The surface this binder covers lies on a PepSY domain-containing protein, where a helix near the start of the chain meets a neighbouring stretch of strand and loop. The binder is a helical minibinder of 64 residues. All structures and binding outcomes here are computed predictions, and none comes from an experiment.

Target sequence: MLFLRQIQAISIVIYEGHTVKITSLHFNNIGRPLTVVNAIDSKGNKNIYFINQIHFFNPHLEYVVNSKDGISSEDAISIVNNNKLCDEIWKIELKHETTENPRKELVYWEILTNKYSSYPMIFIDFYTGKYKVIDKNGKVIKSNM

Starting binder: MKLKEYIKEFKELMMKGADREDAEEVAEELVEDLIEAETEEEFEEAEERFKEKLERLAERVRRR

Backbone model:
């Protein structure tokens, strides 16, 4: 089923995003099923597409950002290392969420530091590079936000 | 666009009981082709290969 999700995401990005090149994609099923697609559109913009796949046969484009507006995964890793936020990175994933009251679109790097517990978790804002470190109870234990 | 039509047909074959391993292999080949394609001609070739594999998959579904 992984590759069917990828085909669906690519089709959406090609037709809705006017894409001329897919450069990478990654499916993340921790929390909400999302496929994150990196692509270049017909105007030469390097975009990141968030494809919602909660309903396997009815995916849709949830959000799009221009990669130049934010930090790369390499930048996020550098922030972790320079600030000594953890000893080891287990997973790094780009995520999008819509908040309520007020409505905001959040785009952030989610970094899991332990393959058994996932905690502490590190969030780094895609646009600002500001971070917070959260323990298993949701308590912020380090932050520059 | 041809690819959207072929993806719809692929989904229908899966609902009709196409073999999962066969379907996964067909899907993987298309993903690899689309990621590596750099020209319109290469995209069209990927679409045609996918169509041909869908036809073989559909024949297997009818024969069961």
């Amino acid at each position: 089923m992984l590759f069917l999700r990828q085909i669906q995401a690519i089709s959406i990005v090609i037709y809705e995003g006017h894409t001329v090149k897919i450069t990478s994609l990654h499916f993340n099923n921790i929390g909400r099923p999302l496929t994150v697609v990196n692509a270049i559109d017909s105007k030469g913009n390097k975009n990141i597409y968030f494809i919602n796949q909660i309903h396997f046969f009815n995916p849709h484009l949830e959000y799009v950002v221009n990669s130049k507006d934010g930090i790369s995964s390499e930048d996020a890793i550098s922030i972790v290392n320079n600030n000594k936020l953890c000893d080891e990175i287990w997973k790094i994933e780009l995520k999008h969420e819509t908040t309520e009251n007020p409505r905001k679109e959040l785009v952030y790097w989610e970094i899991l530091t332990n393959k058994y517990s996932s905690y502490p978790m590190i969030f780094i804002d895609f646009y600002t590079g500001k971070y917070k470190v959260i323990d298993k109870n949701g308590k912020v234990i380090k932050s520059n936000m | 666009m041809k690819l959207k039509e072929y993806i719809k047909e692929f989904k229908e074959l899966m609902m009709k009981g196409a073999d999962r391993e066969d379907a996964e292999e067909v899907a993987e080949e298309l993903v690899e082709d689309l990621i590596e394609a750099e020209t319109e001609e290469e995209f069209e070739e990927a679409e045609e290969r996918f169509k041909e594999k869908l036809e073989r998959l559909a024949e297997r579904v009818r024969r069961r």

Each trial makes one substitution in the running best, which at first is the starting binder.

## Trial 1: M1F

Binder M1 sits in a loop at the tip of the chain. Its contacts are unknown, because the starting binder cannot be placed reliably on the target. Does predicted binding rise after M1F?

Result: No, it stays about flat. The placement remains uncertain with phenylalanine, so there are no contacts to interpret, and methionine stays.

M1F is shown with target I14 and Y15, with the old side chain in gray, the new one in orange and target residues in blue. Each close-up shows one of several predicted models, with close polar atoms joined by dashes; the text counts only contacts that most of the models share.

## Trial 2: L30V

- - -

Assigned task: Set down all of the data above again, exactly.

Response:
The surface this binder covers lies on a PepSY domain-containing protein, where a helix near the start of the chain meets a neighbouring stretch of strand and loop. The binder is a helical minibinder of 64 residues. All structures and binding outcomes here are computed predictions, and none comes from an experiment.

Target sequence: MLFLRQIQAISIVIYEGHTVKITSLHFNNIGRPLTVVNAIDSKGNKNIYFINQIHFFNPHLEYVVNSKDGISSEDAISIVNNNKLCDEIWKIELKHETTENPRKELVYWEILTNKYSSYPMIFIDFYTGKYKVIDKNGKVIKSNM

Starting binder: MKLKEYIKEFKELMMKGADREDAEEVAEELVEDLIEAETEEEFEEAEERFKEKLERLAERVRRR

Backbone model:
């Protein structure tokens, strides 16, 4: 089923995003099923597409950002290392969420530091590079936000 | 666009009981082709290969 999700995401990005090149994609099923697609559109913009796949046969484009507006995964890793936020990175994933009251679109790097517990978790804002470190109870234990 | 039509047909074959391993292999080949394609001609070739594999998959579904 992984590759069917990828085909669906690519089709959406090609037709809705006017894409001329897919450069990478990654499916993340921790929390909400999302496929994150990196692509270049017909105007030469390097975009990141968030494809919602909660309903396997009815995916849709949830959000799009221009990669130049934010930090790369390499930048996020550098922030972790320079600030000594953890000893080891287990997973790094780009995520999008819509908040309520007020409505905001959040785009952030989610970094899991332990393959058994996932905690502490590190969030780094895609646009600002500001971070917070959260323990298993949701308590912020380090932050520059 | 041809690819959207072929993806719809692929989904229908899966609902009709196409073999999962066969379907996964067909899907993987298309993903690899689309990621590596750099020209319109290469995209069209990927679409045609996918169509041909869908036809073989559909024949297997009818024969069961």
């Amino acid at each position: 089923m992984l590759f069917l999700r990828q085909i669906q995401a690519i089709s959406i990005v090609i037709y809705e995003g006017h894409t001329v090149k897919i450069t990478s994609l990654h499916f993340n099923n921790i929390g909400r099923p999302l496929t994150v697609v990196n692509a270049i559109d017909s105007k030469g913009n390097k975009n990141i597409y968030f494809i919602n796949q909660i309903h396997f046969f009815n995916p849709h484009l949830e959000y799009v950002v221009n990669s130049k507006d934010g930090i790369s995964s390499e930048d996020a890793i550098s922030i972790v290392n320079n600030n000594k936020l953890c000893d080891e990175i287990w997973k790094i994933e780009l995520k999008h969420e819509t908040t309520e009251n007020p409505r905001k679109e959040l785009v952030y790097w989610e970094i899991l530091t332990n393959k058994y517990s996932s905690y502490p978790m590190i969030f780094i804002d895609f646009y600002t590079g500001k971070y917070k470190v959260i323990d298993k109870n949701g308590k912020v234990i380090k932050s520059n936000m | 666009m041809k690819l959207k039509e072929y993806i719809k047909e692929f989904k229908e074959l899966m609902m009709k009981g196409a073999d999962r391993e066969d379907a996964e292999e067909v899907a993987e080949e298309l993903v690899e082709d689309l990621i590596e394609a750099e020209t319109e001609e290469e995209f069209e070739e990927a679409e045609e290969r996918f169509k041909e594999k869908l036809e073989r998959l559909a024949e297997r579904v009818r024969r069961r």

Each trial makes one substitution in the running best, which at first is the starting binder.

## Trial 1: M1F

Binder M1 sits in a loop at the tip of the chain. Its contacts are unknown, because the starting binder cannot be placed reliably on the target. Does predicted binding rise after M1F?

Result: No, it stays about flat. The placement remains uncertain with phenylalanine, so there are no contacts to interpret, and methionine stays.

M1F is shown with target I14 and Y15, with the old side chain in gray, the new one in orange and target residues in blue. Each close-up shows one of several predicted models, with close polar atoms joined by dashes; the text counts only contacts that most of the models share.

## Trial 2: L30V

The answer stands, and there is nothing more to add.